Vast is komen te staan dat de politie verzoekster ter plaatse niet als verdachte had aangemerkt, maar dit wel in het procesverbaal had vermeld. Het procesverbaal was op dit punt dus niet juist. Om die reden gaat de No in dit geval niet van het procesverbaal uit. Anderzijds is de No het niet eens met verzoeksters stelling dat haar de cautie niet is gegeven omdat zij op dat moment niet als verdachte was aangemerkt. Op het moment dat de politie naar aanleiding van een aanrijding ter plaatse komt, is het voorstelbaar dat de toedracht niet duidelijk is en niet te bepalen is wie de verdachte is. Het komt de No niet vreemd voor dat op dat moment aan alle betrokkenen de cautie wordt gegeven alvorens een verklaring wordt afgenomen. Er waren geen omstandigheden aanwezig op grond waarvan aan de ene lezing meer betekenis moet worden toegekend dan aan de andere lezing. No onthoudt zich van het geven van een oordeel.

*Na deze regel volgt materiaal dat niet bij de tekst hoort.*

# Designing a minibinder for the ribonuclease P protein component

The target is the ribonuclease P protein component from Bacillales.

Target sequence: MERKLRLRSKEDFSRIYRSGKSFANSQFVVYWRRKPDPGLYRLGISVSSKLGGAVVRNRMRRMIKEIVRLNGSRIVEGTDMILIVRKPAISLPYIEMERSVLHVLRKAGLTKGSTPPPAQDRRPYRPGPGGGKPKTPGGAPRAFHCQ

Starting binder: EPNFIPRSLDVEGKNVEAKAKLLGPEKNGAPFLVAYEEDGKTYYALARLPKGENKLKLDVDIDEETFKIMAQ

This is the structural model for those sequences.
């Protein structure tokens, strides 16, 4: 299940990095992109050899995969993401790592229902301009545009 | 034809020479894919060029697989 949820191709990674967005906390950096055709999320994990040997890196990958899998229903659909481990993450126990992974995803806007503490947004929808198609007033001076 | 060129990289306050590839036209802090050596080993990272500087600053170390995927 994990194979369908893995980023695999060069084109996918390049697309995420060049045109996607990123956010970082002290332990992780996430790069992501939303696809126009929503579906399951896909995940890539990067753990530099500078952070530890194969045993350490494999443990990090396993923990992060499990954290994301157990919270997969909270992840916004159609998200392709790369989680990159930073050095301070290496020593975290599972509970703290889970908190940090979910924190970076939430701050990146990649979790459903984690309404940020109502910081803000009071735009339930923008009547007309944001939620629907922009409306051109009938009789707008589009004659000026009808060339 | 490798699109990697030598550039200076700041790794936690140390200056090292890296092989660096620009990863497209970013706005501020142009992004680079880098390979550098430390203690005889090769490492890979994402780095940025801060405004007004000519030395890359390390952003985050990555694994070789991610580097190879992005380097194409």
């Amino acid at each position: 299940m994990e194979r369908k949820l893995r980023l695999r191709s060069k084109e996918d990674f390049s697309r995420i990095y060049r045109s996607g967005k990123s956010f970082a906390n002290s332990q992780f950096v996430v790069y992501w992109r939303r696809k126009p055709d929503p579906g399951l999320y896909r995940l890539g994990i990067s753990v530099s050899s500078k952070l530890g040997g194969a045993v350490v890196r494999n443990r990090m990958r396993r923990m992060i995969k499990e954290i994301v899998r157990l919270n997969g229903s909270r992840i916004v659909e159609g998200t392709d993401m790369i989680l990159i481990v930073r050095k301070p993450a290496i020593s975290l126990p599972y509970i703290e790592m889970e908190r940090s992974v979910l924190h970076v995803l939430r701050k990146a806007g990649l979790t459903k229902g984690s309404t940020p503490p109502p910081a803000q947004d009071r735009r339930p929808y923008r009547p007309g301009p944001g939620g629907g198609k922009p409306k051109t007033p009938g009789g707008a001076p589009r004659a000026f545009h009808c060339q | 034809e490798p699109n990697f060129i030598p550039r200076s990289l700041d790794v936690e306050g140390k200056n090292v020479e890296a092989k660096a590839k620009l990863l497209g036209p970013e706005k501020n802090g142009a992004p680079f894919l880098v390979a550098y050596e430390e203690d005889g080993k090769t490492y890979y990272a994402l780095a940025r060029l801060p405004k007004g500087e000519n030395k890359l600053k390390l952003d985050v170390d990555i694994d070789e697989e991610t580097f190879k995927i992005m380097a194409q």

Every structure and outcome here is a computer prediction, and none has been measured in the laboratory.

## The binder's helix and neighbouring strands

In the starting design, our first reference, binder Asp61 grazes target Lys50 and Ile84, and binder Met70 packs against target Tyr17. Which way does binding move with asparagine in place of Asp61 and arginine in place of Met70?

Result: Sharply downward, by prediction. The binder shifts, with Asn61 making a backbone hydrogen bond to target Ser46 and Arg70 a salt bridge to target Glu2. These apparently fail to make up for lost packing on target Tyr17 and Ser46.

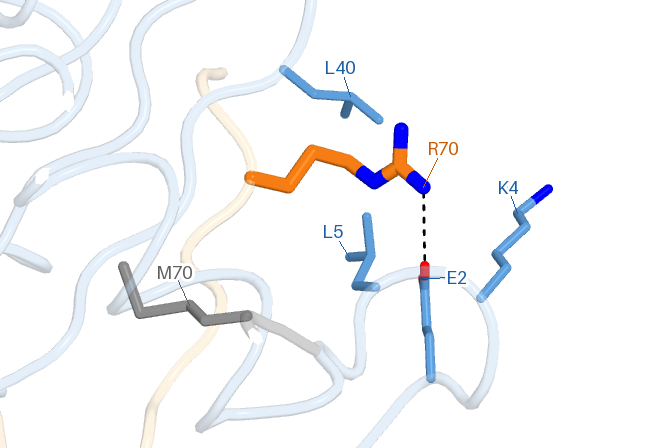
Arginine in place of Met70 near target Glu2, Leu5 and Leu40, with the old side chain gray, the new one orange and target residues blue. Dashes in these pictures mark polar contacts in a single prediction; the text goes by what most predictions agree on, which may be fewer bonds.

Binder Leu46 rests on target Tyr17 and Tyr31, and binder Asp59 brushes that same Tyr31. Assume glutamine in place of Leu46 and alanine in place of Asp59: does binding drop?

Het betrof het vereiste van administratieve nauwkeurigheid.

Overige klachtonderdelen

ondeugdelijk onderzoek naar de feitelijke toedracht;

geen maatregelen genomen mbt correcte wijze van ongevallenanalyse

het insturen van het proces-verbaal

het toewijzen van een contactpersoon die geen informatie wil geven vanwege privacyredenen;

geen verklaring geven waarom de verbalisant zelf bij het onderzoek naar het proces-verbaal werd betrokken;

de door haar man opgestelde verklaring buiten genoemd onderzoek houden;

haar nog steeds als verdachte van het niet-voorrang verlenen aanmerken

haar in de behandeling van haar klacht onheus bejegenen.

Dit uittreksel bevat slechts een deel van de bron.